TASK TO COMPLETE:
Produce one exact copy of the records, no pictures.

╔══

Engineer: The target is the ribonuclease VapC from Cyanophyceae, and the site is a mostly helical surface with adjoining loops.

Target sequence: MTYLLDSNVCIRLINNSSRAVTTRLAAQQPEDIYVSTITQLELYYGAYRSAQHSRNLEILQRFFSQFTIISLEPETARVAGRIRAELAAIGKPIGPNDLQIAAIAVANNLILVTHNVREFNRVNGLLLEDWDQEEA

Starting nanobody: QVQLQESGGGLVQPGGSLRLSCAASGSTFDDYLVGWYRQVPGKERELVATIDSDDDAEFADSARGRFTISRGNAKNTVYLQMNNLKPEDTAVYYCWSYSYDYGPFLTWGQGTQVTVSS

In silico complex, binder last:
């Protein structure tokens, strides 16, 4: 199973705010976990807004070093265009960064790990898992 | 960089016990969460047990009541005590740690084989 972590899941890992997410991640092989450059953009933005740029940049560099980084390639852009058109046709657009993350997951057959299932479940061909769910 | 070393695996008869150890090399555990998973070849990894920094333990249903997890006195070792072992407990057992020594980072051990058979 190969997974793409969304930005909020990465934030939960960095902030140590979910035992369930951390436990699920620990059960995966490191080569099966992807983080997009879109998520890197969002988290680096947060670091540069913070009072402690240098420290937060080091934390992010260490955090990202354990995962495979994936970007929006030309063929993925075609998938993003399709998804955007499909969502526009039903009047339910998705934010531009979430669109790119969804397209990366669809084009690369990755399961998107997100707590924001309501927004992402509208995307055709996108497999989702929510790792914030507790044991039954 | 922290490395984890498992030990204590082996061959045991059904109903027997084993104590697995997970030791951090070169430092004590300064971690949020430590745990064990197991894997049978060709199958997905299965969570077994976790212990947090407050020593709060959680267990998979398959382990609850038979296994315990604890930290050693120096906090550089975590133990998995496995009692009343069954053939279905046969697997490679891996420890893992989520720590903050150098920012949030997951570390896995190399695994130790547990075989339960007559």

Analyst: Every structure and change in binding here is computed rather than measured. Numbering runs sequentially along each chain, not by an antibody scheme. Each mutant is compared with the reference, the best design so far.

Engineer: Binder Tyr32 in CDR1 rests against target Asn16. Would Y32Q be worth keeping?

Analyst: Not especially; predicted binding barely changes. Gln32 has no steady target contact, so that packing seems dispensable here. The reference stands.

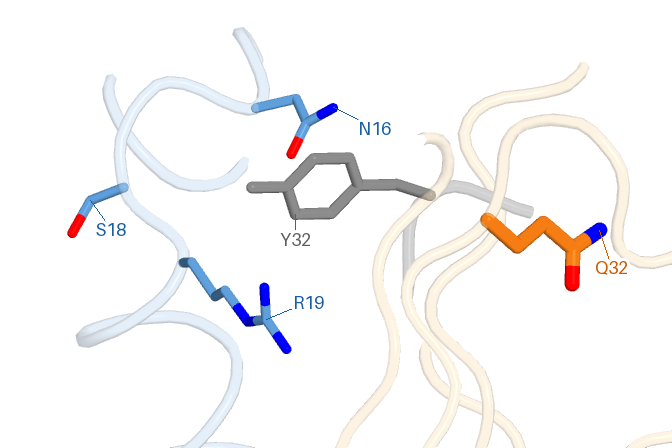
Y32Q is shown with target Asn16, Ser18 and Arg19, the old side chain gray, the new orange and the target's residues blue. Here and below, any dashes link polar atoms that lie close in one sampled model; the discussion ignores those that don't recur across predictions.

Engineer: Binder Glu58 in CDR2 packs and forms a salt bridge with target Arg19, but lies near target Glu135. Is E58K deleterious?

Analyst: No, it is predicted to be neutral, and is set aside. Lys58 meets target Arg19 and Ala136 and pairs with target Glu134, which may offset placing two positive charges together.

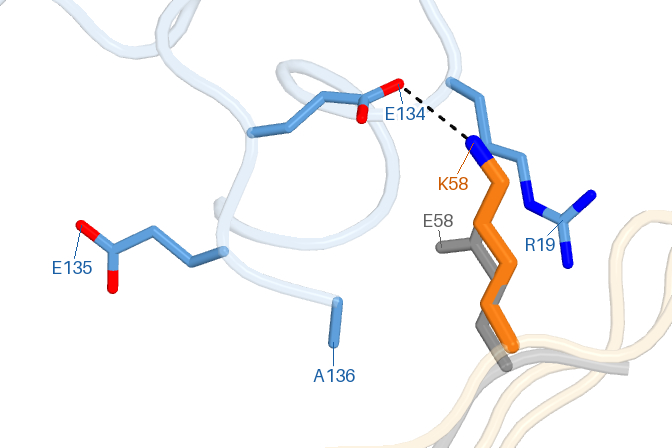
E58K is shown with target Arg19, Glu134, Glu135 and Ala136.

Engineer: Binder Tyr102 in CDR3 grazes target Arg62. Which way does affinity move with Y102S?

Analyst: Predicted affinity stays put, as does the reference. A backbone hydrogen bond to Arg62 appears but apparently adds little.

╚══

OUTPUT FOR THIS EXERCISE:
Engineer: The target is the ribonuclease VapC from Cyanophyceae, and the site is a mostly helical surface with adjoining loops.

Target sequence: MTYLLDSNVCIRLINNSSRAVTTRLAAQQPEDIYVSTITQLELYYGAYRSAQHSRNLEILQRFFSQFTIISLEPETARVAGRIRAELAAIGKPIGPNDLQIAAIAVANNLILVTHNVREFNRVNGLLLEDWDQEEA

Starting nanobody: QVQLQESGGGLVQPGGSLRLSCAASGSTFDDYLVGWYRQVPGKERELVATIDSDDDAEFADSARGRFTISRGNAKNTVYLQMNNLKPEDTAVYYCWSYSYDYGPFLTWGQGTQVTVSS

In silico complex, binder last:
């Protein structure tokens, strides 16, 4: 199973705010976990807004070093265009960064790990898992 | 960089016990969460047990009541005590740690084989 972590899941890992997410991640092989450059953009933005740029940049560099980084390639852009058109046709657009993350997951057959299932479940061909769910 | 070393695996008869150890090399555990998973070849990894920094333990249903997890006195070792072992407990057992020594980072051990058979 190969997974793409969304930005909020990465934030939960960095902030140590979910035992369930951390436990699920620990059960995966490191080569099966992807983080997009879109998520890197969002988290680096947060670091540069913070009072402690240098420290937060080091934390992010260490955090990202354990995962495979994936970007929006030309063929993925075609998938993003399709998804955007499909969502526009039903009047339910998705934010531009979430669109790119969804397209990366669809084009690369990755399961998107997100707590924001309501927004992402509208995307055709996108497999989702929510790792914030507790044991039954 | 922290490395984890498992030990204590082996061959045991059904109903027997084993104590697995997970030791951090070169430092004590300064971690949020430590745990064990197991894997049978060709199958997905299965969570077994976790212990947090407050020593709060959680267990998979398959382990609850038979296994315990604890930290050693120096906090550089975590133990998995496995009692009343069954053939279905046969697997490679891996420890893992989520720590903050150098920012949030997951570390896995190399695994130790547990075989339960007559």

Analyst: Every structure and change in binding here is computed rather than measured. Numbering runs sequentially along each chain, not by an antibody scheme. Each mutant is compared with the reference, the best design so far.

Engineer: Binder Tyr32 in CDR1 rests against target Asn16. Would Y32Q be worth keeping?

Analyst: Not especially; predicted binding barely changes. Gln32 has no steady target contact, so that packing seems dispensable here. The reference stands.

Y32Q is shown with target Asn16, Ser18 and Arg19, the old side chain gray, the new orange and the target's residues blue. Here and below, any dashes link polar atoms that lie close in one sampled model; the discussion ignores those that don't recur across predictions.

Engineer: Binder Glu58 in CDR2 packs and forms a salt bridge with target Arg19, but lies near target Glu135. Is E58K deleterious?

Analyst: No, it is predicted to be neutral, and is set aside. Lys58 meets target Arg19 and Ala136 and pairs with target Glu134, which may offset placing two positive charges together.

E58K is shown with target Arg19, Glu134, Glu135 and Ala136.

Engineer: Binder Tyr102 in CDR3 grazes target Arg62. Which way does affinity move with Y102S?

Analyst: Predicted affinity stays put, as does the reference. A backbone hydrogen bond to Arg62 appears but apparently adds little.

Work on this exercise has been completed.